Hello,
In cases like this the important focus is on rate of progression. It sounds like a relatively low risk issue that requires follow up to evaluate the rate of progression. In the grand scheme this does not sound like an issue that you keep you up at night -- it was an incidental findings and not causing symptoms. You are correct that follow is important, but please don't worry. Regarding the cause, I have not read that exercise can do this. At your age with only mild enlargement, I doubt you will find a definite cause. This is not how genetic syndromes usually present.
I hope this helps. Thanks for posting.
I had other changes characteristic of high blood pressure, such as enlarged and thickened left ventricle. You may find it interesting to review this article that speaks to elevated blood pressure in older athletes: J. Am. Coll. Cardiol. 2006;47;794-798;. I don't know that its your problem as it is (was) mine, but I think the role of blood pressure in the older athlete may be overlooked. We may be doing things with our bodies that medicine knows little about.
I have personally started on a beta blocker (metroprolol, 25 mg twice daily-as much as I can tolerate) and try to keep my pulse below 160. I don't get too excited about exceeding that occasionally, but I guess winning the Tour (de France) will have to go to someone else.
From my research, intense aerobic and anaerobic exercise does not cause ascending aortic aneurysms. As the doctor says, the root cause is genetic, either FAA or some variant of Marfan's or E-D. Make certain to continue your monitoring and don't dismiss this as "normal". You can make an excellent return to cycling if you require surgery.
It is a tough decision to get the surgery done, i have no symptoms and my aneurysm has not grown in 3 years. I will have to have it repaired in my life time, don't want to take the risk anymore, it adds to much stress. They also tell me that excersize will not increase the diameter of my aorta if i did not have this disease.
Do you have a BAV?
How did you convince your doctors to let you go 3 years like this?

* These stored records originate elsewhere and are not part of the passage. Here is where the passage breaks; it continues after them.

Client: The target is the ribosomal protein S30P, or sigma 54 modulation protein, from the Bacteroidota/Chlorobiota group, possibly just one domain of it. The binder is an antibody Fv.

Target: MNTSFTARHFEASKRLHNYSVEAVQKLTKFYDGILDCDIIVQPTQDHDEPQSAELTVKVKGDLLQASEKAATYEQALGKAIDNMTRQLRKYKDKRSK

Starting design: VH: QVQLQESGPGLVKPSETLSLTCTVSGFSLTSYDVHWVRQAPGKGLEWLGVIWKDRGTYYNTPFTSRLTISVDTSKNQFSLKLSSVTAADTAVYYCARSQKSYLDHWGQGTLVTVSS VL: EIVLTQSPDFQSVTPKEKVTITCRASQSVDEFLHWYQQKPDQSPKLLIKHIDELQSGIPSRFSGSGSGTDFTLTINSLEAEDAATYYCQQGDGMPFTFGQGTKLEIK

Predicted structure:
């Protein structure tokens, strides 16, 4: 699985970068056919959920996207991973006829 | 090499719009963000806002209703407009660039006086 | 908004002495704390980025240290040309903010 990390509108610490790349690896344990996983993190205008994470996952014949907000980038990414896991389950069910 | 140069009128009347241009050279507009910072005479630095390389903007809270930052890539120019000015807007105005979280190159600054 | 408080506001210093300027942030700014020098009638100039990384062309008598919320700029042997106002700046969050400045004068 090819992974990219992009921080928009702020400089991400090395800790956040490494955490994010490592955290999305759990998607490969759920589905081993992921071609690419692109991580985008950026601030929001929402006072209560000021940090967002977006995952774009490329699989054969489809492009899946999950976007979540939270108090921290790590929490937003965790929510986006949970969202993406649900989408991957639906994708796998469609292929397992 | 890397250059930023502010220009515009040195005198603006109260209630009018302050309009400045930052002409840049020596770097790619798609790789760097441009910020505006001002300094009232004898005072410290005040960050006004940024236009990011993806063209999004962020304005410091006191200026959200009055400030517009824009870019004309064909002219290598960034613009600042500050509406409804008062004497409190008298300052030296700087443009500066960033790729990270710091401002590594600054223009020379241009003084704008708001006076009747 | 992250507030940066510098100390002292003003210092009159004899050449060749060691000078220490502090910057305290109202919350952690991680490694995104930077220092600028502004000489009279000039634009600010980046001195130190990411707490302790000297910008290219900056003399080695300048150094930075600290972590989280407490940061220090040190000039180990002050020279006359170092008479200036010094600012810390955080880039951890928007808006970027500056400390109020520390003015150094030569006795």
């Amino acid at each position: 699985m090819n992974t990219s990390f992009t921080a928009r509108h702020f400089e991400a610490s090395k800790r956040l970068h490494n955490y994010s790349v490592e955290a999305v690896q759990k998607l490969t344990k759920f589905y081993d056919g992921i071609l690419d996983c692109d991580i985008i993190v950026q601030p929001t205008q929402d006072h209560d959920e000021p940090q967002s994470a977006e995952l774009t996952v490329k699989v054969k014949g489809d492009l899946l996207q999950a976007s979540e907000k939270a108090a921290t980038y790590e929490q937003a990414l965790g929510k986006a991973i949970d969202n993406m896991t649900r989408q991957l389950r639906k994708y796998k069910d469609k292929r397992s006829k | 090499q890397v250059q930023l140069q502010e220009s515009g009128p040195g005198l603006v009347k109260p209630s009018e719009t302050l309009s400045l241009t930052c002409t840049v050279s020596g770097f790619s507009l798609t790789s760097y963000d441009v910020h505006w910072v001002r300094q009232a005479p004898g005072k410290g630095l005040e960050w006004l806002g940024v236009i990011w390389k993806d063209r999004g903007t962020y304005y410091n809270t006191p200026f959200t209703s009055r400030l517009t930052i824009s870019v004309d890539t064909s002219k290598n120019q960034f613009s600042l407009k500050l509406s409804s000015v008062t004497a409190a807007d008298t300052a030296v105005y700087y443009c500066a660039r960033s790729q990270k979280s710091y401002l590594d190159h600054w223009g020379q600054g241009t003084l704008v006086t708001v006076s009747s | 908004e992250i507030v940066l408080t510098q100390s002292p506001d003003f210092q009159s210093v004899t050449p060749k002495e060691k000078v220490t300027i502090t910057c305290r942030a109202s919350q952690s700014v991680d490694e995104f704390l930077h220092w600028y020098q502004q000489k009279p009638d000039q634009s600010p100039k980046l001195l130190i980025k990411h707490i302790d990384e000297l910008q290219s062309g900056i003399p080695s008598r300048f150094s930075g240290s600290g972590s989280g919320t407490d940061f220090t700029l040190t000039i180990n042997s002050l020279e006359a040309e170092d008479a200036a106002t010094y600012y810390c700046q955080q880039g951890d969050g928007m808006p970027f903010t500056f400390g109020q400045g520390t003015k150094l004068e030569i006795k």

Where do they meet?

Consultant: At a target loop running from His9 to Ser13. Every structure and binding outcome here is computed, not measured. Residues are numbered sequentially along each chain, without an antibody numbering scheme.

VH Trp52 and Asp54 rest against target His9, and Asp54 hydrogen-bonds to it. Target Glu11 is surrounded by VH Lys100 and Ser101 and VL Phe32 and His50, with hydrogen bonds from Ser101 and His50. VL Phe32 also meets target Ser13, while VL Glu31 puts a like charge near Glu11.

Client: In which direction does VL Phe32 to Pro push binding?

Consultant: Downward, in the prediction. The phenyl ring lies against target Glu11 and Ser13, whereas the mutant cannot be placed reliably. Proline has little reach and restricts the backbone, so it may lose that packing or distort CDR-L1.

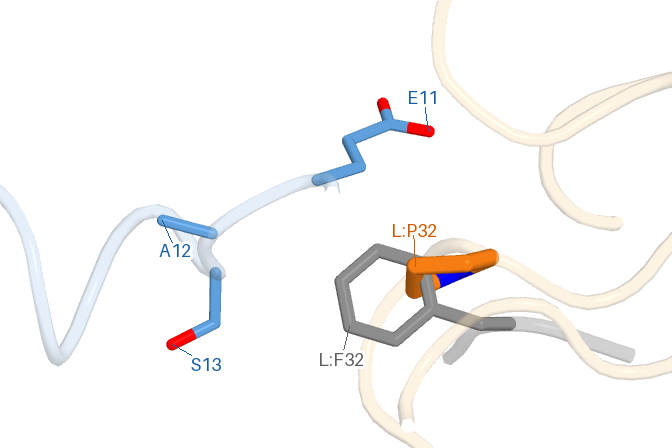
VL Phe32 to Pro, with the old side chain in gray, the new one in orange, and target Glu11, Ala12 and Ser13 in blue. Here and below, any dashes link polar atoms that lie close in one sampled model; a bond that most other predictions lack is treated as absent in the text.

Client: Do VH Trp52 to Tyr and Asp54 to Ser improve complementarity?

My doctors are pushing for surgery in the near term, and while I don't want to disagree, being an engineer I would like to get a sense of trend on this, is it getting worse or staying the same?
Should surgery be required in my case, I am also going to push for the valve-sparing procedure. I'm told that even though I have BAV, since it is well-functioning with low AI, I still could be a candidate for the valve-sparing. I've heard cuminen is difficult to be on, and to be avoided if possible.
*exact measurement subject of ongoing debate amongst several doctors- TTE/TEE shows 5.3/ MRI&CT show ~4.7.